• DIRECTIONS: What is needed is a word-for-word copy of the lines below from the one with "Round 1 edits" through the one with "The K to L edit", both included, with every picture left out.
=-=-=
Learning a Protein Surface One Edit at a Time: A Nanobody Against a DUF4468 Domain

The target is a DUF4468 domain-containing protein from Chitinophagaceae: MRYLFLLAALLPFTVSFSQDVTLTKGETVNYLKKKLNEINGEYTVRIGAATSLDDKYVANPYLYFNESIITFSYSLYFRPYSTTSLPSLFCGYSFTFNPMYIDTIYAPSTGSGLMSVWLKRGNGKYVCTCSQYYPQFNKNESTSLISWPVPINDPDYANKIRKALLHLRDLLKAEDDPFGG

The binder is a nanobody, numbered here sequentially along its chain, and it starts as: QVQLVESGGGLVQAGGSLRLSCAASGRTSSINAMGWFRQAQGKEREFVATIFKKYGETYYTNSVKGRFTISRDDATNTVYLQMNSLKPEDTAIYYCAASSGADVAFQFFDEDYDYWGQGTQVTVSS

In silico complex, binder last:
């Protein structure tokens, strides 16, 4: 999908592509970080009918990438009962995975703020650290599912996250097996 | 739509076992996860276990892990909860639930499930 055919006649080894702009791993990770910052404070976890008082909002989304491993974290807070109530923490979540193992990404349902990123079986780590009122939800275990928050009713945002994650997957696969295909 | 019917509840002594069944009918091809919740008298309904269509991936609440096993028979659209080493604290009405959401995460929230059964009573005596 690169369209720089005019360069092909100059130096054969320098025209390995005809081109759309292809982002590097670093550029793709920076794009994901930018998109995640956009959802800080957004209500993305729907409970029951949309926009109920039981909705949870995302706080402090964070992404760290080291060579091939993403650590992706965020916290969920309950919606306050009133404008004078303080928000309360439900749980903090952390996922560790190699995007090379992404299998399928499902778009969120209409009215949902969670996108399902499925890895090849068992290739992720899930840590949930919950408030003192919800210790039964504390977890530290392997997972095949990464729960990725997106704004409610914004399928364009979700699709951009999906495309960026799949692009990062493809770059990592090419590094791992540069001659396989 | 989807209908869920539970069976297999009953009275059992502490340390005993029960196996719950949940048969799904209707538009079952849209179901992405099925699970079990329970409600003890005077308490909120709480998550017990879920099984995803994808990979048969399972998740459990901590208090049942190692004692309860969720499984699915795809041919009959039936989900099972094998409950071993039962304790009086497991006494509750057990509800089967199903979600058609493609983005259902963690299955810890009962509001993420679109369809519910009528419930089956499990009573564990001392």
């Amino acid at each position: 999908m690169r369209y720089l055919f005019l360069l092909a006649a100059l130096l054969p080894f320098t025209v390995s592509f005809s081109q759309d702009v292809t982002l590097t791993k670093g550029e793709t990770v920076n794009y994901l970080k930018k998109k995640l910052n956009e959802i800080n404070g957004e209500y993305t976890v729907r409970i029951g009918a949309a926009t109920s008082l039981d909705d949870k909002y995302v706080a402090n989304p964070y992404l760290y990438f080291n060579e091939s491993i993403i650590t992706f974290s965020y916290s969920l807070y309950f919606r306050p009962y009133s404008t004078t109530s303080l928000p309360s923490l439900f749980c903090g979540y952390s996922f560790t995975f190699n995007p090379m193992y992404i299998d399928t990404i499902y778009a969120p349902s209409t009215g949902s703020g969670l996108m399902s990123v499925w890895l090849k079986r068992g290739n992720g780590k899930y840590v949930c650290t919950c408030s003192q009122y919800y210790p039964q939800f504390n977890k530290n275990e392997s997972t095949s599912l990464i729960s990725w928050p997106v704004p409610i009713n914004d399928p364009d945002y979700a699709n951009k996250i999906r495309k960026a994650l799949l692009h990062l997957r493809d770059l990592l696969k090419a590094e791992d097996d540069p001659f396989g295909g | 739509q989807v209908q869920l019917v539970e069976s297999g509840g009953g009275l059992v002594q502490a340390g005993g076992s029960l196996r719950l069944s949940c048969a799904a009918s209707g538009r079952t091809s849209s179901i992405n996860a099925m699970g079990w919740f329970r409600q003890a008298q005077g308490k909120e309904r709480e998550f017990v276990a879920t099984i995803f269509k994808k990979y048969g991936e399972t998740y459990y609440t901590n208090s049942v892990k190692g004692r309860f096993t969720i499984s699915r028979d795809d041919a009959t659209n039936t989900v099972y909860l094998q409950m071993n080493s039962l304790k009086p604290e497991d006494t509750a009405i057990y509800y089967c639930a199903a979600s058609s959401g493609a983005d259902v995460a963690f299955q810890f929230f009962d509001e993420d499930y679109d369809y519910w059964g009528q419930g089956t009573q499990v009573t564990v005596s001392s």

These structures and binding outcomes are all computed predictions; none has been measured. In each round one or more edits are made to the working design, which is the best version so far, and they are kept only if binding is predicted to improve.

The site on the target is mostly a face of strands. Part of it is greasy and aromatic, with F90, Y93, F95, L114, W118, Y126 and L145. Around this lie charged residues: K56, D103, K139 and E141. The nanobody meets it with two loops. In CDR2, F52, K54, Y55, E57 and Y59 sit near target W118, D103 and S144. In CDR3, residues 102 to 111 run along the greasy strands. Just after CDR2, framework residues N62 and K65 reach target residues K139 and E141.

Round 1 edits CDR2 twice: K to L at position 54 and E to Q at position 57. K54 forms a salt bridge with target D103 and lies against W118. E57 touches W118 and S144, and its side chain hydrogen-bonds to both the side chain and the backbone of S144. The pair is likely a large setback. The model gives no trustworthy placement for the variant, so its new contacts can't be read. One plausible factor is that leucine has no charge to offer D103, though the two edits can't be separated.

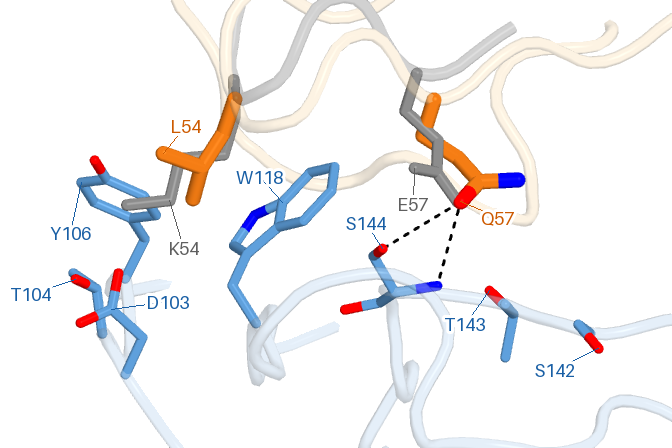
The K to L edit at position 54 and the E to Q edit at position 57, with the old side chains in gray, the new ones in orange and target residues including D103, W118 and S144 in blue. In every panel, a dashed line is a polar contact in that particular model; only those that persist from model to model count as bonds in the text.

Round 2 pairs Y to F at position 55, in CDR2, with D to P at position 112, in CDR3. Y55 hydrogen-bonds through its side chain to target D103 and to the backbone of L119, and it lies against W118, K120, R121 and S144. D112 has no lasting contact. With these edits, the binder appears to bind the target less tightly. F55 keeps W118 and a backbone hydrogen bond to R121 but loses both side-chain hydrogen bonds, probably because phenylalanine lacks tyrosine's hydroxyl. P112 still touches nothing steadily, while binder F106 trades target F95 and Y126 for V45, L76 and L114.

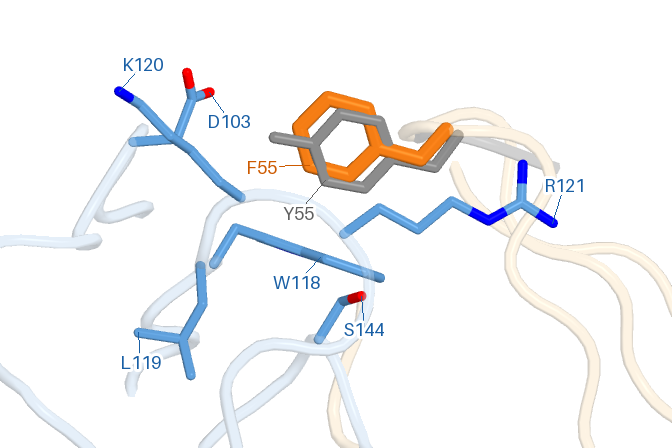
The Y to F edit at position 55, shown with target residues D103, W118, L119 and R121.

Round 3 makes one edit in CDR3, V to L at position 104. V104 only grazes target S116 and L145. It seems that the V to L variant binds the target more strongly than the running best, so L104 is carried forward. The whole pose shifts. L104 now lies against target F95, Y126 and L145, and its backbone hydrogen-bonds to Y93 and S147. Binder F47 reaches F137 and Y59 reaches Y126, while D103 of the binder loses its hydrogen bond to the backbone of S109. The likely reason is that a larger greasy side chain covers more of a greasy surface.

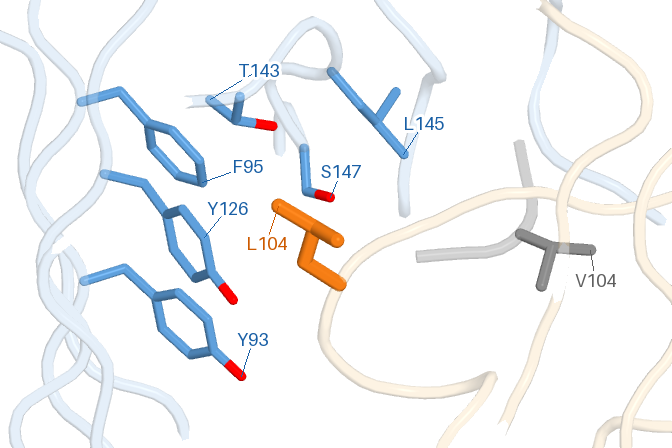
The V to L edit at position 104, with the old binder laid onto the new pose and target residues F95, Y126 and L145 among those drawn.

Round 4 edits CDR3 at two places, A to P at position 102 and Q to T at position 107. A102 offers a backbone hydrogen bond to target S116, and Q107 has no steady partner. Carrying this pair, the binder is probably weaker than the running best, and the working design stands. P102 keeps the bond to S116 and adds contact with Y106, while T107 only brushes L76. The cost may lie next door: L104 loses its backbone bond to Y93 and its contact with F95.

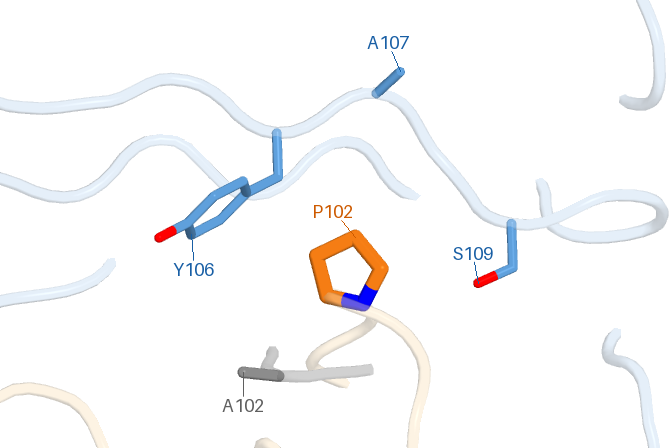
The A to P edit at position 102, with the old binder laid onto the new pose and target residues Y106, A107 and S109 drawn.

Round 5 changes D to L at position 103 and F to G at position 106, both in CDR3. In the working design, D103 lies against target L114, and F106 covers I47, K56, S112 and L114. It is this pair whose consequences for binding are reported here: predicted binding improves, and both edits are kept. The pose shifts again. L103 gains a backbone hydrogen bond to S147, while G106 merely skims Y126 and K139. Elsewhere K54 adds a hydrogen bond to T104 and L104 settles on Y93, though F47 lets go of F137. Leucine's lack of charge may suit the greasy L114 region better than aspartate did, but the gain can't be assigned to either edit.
=-=-=
• RESULT FOR THIS EXERCISE:
Round 1 edits CDR2 twice: K to L at position 54 and E to Q at position 57. K54 forms a salt bridge with target D103 and lies against W118. E57 touches W118 and S144, and its side chain hydrogen-bonds to both the side chain and the backbone of S144. The pair is likely a large setback. The model gives no trustworthy placement for the variant, so its new contacts can't be read. One plausible factor is that leucine has no charge to offer D103, though the two edits can't be separated.

The K to L edit at position 54 and the E to Q edit at position 57, with the old side chains in gray, the new ones in orange and target residues including D103, W118 and S144 in blue. In every panel, a dashed line is a polar contact in that particular model; only those that persist from model to model count as bonds in the text.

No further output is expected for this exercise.